La maleza ha empezado a crecer y amenaza con sepultar a miles de manzanas de café ante la falta de recursos económicos de los productores para contratar mano de obra que brinde mantenimiento a las plantaciones. LA PRENSA/LARIOS.

Quiebra acecha fincas de café

Son muy pocas las fincas cafetaleras donde todavía algunos pueden trabajar al menos a cambio de comida Veteranos trabajadores del café han tenido que emigrar por hambruna Benjamín Blanco y Celso Martí[email protected] MATAGALPA.- La crisis del café tiene dos caras: el drama de centenares de familias, muchas de ellas veteranas que han nacido y crecido […]

  • Son muy pocas las fincas cafetaleras donde todavía algunos pueden trabajar al menos a cambio de comida
  • Veteranos trabajadores del café han tenido que emigrar por hambruna

Benjamín Blanco y Celso Martí[email protected]

MATAGALPA.- La crisis del café tiene dos caras: el drama de centenares de familias, muchas de ellas veteranas que han nacido y crecido en las distintas haciendas del norte de Nicaragua, y la incertidumbre que viven miles de productores endeudados con los bancos y sin esperanza de financiamiento para sacar adelante la presente cosecha.

Las familias que llevan la peor parte de esta crisis empezaron a dejar de percibir ingresos desde hace cuatro meses porque en las fincas no hay dinero con qué pagarles.

Las principales labores, que para esta temporada realizan estas familias son las de mantenimiento de los plantíos, limpieza de maleza y aplicación de fertilizantes, mientras el café se madura y llega la época del corte en los últimos meses del año.

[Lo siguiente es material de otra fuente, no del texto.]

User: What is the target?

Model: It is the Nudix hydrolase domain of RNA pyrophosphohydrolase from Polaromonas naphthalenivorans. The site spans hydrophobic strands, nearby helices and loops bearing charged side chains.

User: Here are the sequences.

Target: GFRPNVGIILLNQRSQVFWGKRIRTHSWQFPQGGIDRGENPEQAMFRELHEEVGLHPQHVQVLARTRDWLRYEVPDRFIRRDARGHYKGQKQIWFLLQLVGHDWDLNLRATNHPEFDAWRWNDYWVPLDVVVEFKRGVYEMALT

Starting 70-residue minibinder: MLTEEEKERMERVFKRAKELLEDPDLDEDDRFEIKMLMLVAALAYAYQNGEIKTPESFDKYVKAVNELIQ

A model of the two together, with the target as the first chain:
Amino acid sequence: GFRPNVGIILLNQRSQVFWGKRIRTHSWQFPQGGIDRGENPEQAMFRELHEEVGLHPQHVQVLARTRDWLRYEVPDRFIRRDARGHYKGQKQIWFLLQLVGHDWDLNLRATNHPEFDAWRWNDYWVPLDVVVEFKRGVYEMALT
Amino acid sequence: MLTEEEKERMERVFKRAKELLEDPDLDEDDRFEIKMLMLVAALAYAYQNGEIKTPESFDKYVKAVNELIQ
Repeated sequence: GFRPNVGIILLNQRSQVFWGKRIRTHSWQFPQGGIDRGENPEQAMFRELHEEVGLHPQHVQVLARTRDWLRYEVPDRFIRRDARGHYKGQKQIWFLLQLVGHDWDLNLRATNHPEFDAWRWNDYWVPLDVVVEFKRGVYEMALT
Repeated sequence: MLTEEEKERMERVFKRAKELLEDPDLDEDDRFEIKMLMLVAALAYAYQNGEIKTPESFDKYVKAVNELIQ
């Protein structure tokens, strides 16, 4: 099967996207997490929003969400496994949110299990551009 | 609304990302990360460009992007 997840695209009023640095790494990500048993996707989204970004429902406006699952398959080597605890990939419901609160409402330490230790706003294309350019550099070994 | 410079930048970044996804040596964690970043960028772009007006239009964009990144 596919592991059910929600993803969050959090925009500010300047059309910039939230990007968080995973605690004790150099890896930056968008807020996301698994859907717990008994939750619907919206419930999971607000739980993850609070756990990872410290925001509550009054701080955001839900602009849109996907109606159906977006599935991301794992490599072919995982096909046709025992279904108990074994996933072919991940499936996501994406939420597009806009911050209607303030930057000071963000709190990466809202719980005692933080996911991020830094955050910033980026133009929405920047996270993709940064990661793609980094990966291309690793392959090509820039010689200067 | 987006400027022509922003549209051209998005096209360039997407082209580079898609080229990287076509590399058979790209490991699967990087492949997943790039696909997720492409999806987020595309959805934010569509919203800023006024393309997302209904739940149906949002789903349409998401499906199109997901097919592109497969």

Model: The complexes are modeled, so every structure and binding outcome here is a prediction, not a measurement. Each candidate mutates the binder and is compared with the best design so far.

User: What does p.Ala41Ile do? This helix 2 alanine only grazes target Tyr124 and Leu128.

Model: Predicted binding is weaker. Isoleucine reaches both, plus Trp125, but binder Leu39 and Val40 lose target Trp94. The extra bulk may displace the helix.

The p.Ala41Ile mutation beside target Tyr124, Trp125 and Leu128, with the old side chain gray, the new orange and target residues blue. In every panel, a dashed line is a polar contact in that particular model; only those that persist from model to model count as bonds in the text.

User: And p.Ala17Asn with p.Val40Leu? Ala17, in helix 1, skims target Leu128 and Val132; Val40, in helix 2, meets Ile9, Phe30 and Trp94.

“Entonces al no fertilizar y dar un tratamiento adecuado a las plantaciones de café, prácticamente ya empezaremos a oír que se está cayendo la cosecha de café de este año, pues la maleza hace un daño tremendo a la planta de café”, dijo a LA PRENSA Francisco Lanzas Monge, productor cafetalero y Presidente de la Asociación de Cafetaleros de Matagalpa (Asocafemat).

BANCOS NO HABILITARON

Lanzas aseguró que no están fertilizando ni pagando a los empleados, porque no tienen dinero, y los bancos no han brindado el financiamiento prometido.

“Y si no se fertiliza ahora, la cosecha del próximo año también estará en duda, y el próximo año podría caerse en un 50 ó 60 por ciento la producción y calidad del café. Y lo peor es que nadie le pone atención a esto. Si este gobierno fuera responsable trataría de solventar la crisis de una manera rápida”, señaló Lanzas.

TRABAJO SIN PAGA

En algunas fincas algunos campesinos aceptaron trabajar sólo a cambio de comida. A otros que sólo se les está dando la comida les deben desde tres hasta siete quincenas de pago que, “eventualmente”, los productores esperan pagarlas.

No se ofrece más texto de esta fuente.